[ASSIGNED TASK] Search for the word "nanobody" in the entries. Each line that holds it should be copied.

[THE RECORDS]
* * * * * * * * *
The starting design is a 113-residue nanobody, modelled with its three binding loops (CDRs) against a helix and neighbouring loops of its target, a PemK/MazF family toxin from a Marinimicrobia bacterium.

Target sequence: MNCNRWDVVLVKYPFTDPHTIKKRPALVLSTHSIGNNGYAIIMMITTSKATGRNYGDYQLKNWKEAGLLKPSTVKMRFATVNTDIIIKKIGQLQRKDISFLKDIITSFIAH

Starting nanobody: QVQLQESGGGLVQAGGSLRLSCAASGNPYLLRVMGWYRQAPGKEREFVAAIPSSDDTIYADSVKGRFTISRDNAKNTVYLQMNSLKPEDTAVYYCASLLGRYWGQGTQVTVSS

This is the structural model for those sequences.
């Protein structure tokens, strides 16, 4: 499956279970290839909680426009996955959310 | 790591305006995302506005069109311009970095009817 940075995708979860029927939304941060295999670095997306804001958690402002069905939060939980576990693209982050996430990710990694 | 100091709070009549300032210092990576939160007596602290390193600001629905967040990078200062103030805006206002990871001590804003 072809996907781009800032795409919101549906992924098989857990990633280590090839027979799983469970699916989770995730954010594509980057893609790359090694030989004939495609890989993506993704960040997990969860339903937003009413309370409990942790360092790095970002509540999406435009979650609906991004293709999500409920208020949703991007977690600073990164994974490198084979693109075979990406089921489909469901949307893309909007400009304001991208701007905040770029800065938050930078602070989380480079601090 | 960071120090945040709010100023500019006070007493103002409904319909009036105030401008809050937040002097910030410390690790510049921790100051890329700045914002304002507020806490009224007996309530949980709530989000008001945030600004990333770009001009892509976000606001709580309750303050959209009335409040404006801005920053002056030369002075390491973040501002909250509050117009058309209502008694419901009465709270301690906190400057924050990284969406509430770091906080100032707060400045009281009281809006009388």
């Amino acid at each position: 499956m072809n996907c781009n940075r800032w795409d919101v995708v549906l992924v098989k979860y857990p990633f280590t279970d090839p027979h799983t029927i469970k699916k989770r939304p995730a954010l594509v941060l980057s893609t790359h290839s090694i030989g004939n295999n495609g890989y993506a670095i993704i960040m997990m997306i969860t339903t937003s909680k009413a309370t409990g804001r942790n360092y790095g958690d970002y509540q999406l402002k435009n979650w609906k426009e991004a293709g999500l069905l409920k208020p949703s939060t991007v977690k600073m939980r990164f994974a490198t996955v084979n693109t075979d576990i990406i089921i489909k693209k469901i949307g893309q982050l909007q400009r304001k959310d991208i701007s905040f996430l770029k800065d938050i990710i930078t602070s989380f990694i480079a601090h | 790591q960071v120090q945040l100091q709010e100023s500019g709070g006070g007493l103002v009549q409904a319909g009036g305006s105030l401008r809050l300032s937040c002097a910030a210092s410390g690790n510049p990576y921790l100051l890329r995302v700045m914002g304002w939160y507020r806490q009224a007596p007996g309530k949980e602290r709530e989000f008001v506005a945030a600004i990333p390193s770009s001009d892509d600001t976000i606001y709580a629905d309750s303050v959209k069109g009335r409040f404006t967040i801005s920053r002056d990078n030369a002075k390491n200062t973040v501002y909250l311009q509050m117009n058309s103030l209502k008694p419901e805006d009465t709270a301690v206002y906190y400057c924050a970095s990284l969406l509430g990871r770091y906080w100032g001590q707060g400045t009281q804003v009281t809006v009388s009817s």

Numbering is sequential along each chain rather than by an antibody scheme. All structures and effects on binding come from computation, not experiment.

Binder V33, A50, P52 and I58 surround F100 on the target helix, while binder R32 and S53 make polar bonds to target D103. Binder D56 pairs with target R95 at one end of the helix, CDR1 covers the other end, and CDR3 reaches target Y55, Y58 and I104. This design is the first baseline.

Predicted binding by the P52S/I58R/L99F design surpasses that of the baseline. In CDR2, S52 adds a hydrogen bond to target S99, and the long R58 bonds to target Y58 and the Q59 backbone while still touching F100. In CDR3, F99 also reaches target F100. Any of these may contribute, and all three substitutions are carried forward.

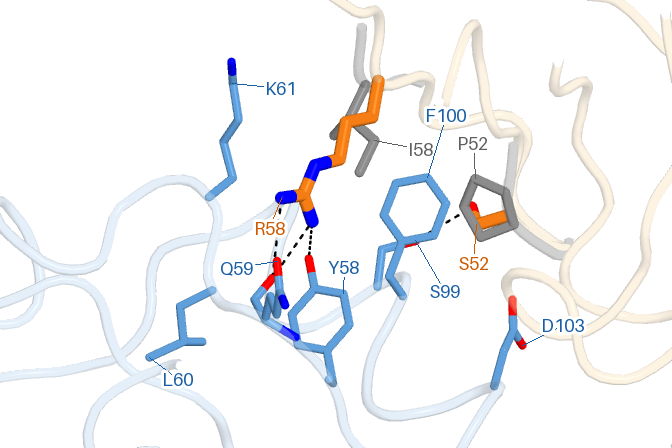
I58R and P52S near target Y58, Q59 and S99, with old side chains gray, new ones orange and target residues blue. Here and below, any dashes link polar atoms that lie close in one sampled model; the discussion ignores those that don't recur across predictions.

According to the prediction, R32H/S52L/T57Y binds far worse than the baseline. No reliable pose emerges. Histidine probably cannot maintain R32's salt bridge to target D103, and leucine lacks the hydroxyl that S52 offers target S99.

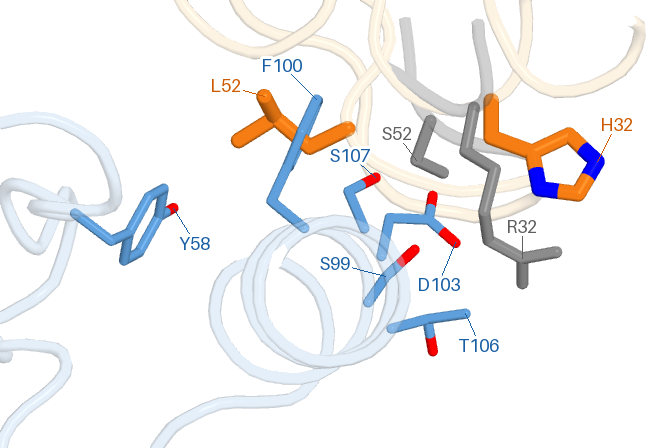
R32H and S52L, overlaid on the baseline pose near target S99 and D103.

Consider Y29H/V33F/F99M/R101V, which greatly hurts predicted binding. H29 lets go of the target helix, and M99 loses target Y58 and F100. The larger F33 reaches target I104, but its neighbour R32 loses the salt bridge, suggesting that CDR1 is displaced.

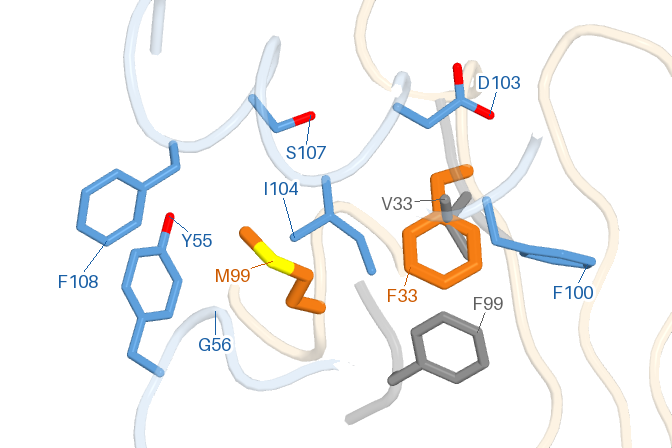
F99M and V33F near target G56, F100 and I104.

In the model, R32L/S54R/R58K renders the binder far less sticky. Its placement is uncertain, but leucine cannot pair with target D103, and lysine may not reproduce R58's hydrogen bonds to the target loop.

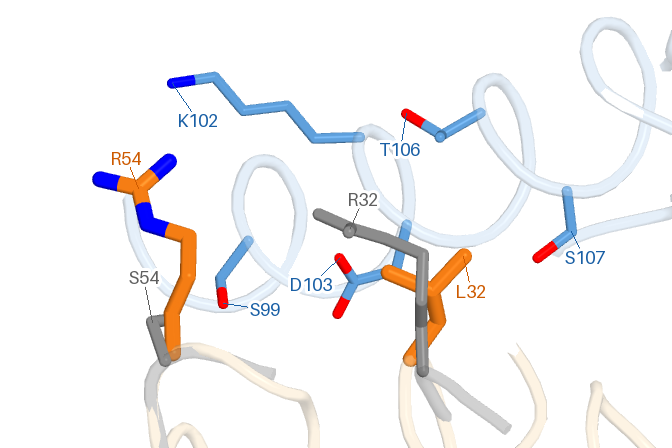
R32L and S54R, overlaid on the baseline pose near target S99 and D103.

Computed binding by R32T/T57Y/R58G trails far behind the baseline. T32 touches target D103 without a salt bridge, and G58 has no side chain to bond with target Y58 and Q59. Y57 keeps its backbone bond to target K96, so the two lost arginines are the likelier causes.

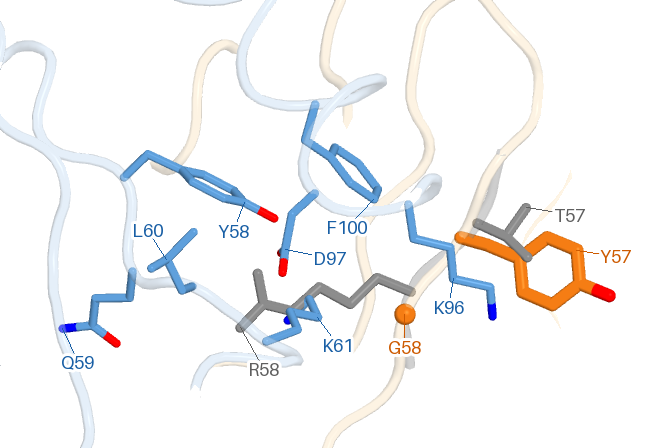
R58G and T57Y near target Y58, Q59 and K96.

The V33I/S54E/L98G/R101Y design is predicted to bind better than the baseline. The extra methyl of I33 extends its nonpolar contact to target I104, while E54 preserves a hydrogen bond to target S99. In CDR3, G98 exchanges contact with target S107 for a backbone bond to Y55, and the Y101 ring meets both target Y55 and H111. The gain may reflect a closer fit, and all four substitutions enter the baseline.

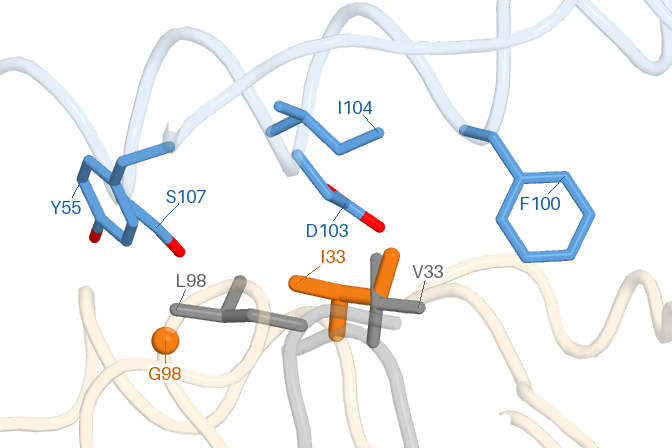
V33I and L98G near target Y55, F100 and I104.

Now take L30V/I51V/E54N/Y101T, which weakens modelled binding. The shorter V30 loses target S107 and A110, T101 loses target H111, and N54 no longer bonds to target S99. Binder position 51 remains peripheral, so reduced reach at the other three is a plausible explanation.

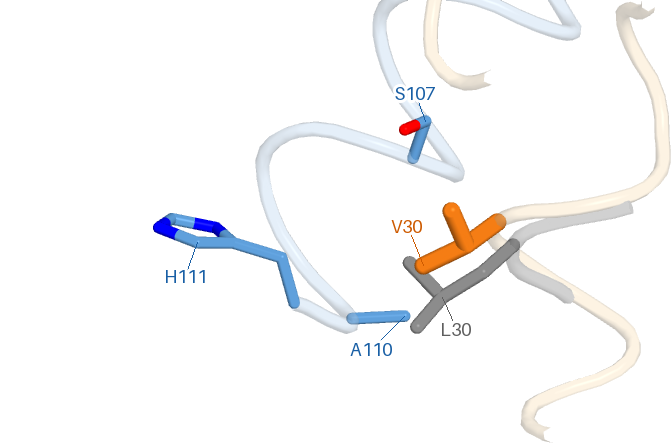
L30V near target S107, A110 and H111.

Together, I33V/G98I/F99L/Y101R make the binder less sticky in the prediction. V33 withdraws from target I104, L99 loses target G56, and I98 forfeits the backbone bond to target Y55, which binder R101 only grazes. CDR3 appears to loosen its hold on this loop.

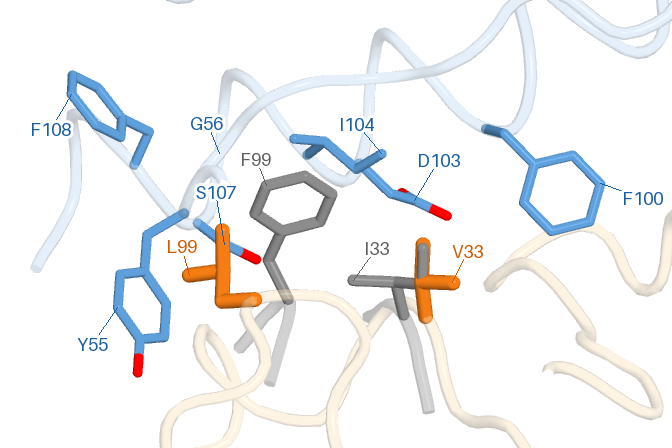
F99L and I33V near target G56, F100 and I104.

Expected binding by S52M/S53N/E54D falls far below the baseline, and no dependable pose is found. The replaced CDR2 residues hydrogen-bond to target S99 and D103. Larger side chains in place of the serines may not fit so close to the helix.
* * * * * * * * *
[SOLUTION]
The starting design is a 113-residue nanobody, modelled with its three binding loops (CDRs) against a helix and neighbouring loops of its target, a PemK/MazF family toxin from a Marinimicrobia bacterium.
Starting nanobody: QVQLQESGGGLVQAGGSLRLSCAASGNPYLLRVMGWYRQAPGKEREFVAAIPSSDDTIYADSVKGRFTISRDNAKNTVYLQMNSLKPEDTAVYYCASLLGRYWGQGTQVTVSS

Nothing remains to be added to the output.